前記ゲート絶縁層の材質としては、特に制限はなく、目的に応じて適宜選択することができ、例えば、SiO、SiN等の既に広く量産に利用されている材料や、La、HfO等の高誘電率材料、ポリイミド(PI)やフッ素系樹脂等の有機材料などが挙げられる。
【0023】
−ゲート絶縁層の形成方法−
前記ゲート絶縁層の形成方法としては、特に制限はなく、目的に応じて適宜選択することができ、例えば、スパッタ、化学気相蒸着(CVD)、原子層蒸着(ALD)等の真空成膜法、スピンコート、ダイコート、インクジェット等の印刷法などが挙げられる。
【0024】
前記ゲート絶縁層の平均厚みとしては、特に制限はなく、目的に応じて適宜選択することができるが、50nm〜3μmが好ましく、100nm〜1μmがより好ましい。
【0025】
<ソース電極、及びドレイン電極>
前記ソース電極、及び前記ドレイン電極としては、電流を取り出すための電極であれば、特に制限はなく、目的に応じて適宜選択することができる。

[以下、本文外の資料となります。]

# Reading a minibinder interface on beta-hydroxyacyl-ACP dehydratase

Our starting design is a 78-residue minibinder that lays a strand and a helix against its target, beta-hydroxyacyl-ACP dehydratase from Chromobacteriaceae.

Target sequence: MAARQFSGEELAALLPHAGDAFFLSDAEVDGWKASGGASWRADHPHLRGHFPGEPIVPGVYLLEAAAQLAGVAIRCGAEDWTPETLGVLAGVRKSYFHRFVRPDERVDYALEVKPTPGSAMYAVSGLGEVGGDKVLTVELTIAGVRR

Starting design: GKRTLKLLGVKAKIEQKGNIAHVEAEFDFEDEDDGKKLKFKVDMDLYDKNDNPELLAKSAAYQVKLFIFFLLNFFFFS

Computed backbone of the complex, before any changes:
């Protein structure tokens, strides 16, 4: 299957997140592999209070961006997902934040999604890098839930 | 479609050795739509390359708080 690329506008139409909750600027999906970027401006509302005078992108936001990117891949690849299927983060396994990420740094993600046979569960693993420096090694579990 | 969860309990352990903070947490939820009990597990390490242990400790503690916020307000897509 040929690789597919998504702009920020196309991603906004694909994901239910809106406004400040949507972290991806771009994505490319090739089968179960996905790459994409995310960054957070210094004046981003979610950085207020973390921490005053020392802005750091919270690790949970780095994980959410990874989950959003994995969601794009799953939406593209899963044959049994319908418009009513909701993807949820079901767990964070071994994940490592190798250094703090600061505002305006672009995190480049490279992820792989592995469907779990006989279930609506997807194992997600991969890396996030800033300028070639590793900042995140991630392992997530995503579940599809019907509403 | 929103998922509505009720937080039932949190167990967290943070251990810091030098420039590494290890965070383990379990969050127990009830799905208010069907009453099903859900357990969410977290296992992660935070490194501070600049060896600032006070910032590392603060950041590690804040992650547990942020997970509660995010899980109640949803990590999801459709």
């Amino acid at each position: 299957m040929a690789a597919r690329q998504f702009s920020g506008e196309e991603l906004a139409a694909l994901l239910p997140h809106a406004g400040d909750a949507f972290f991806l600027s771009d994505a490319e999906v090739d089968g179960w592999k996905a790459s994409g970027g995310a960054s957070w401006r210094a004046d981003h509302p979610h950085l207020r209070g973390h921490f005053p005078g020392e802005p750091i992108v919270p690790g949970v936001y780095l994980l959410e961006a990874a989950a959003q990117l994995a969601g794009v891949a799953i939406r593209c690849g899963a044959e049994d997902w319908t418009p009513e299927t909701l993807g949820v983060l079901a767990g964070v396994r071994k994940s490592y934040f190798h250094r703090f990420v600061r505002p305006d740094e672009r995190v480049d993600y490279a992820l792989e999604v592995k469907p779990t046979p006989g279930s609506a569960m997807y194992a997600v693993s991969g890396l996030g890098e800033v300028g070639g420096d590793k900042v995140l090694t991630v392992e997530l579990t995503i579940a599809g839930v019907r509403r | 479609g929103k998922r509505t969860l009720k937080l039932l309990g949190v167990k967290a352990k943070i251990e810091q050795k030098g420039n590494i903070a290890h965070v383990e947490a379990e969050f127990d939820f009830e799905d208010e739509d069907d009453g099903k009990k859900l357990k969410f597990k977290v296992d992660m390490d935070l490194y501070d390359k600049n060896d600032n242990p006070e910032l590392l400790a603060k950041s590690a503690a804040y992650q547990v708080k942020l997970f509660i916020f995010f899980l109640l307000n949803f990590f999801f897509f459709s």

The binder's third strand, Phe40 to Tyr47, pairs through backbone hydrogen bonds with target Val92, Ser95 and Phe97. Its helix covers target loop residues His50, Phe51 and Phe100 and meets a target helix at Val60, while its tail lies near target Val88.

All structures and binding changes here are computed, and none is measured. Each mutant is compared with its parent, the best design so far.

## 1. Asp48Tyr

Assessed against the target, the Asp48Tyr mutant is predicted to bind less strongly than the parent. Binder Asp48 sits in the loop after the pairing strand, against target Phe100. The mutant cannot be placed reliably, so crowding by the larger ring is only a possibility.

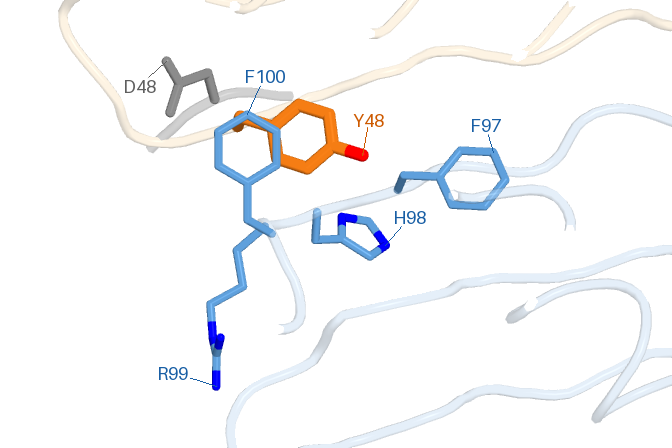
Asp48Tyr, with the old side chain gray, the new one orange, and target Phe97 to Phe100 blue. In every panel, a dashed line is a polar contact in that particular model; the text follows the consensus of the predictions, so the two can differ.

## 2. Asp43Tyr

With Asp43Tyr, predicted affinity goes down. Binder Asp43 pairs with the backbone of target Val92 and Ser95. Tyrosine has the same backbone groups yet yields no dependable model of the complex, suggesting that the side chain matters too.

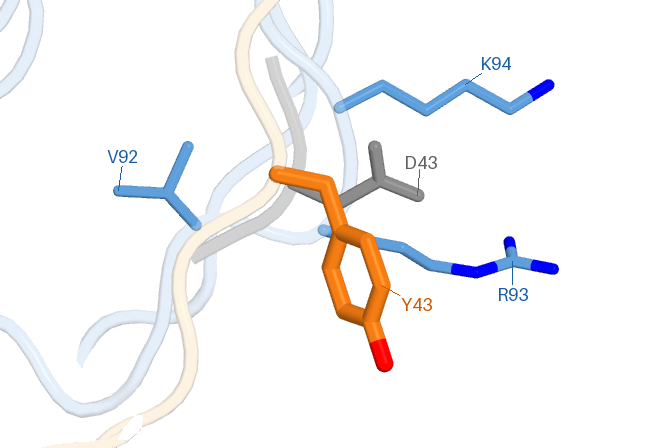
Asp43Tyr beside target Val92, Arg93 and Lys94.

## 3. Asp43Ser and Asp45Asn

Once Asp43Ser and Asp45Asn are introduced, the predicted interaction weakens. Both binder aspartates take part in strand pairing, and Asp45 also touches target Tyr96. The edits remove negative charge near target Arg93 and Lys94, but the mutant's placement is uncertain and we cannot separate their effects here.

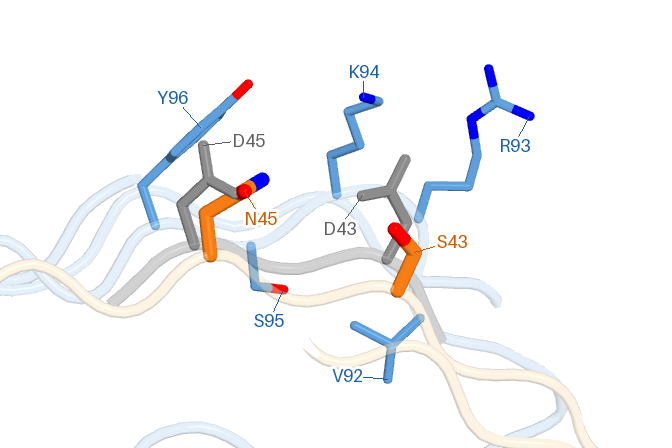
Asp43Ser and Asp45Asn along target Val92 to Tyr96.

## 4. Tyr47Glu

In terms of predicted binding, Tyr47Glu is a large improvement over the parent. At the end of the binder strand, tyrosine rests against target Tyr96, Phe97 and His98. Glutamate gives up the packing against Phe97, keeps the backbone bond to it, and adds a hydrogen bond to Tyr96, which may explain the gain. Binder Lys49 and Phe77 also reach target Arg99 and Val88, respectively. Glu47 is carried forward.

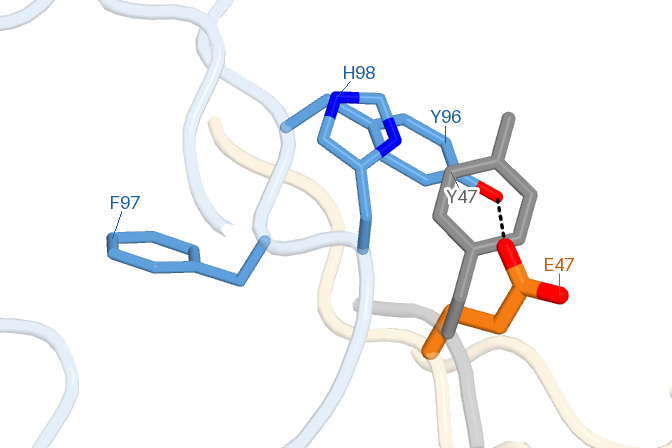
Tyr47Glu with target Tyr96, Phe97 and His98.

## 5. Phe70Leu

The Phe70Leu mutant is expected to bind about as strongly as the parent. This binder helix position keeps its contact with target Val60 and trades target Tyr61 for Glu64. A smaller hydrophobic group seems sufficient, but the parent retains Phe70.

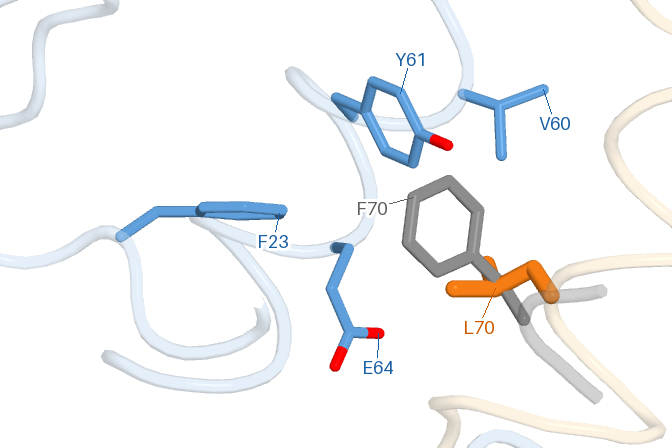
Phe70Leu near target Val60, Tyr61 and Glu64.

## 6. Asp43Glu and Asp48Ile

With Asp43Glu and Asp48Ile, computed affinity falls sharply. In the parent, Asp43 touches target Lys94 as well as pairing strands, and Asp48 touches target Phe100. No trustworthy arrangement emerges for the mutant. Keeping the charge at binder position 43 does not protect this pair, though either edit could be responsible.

前記ソース電極及び前記ドレイン電極は、前記ゲート絶縁層上に形成されている。
前記ソース電極、及び前記ドレイン電極の材質としては、特に制限はなく、目的に応じて適宜選択することができ、例えば、前記ゲート電極の説明において記載した材質と同じ材質などが挙げられる。
【0026】
−ソース電極、及びドレイン電極の形成方法−
前記ソース電極、及び前記ドレイン電極の形成方法としては、特に制限はなく、目的に応じて適宜選択することができ、例えば、前記ゲート電極の説明において記載した形成方法と同じ方法などが挙げられる。
【0027】
前記ソース電極、及び前記ドレイン電極の平均厚みとしては、特に制限はなく、目的に応じて適宜選択することができるが、20nm〜1μmが好ましく、50nm〜300nmがより好ましい。
【0028】
<酸化物半導体層>
前記酸化物半導体層は、前記ゲート絶縁層上に形成され、かつ、少なくとも前記ソース電極及び前記ドレイン電極との間に形成されている。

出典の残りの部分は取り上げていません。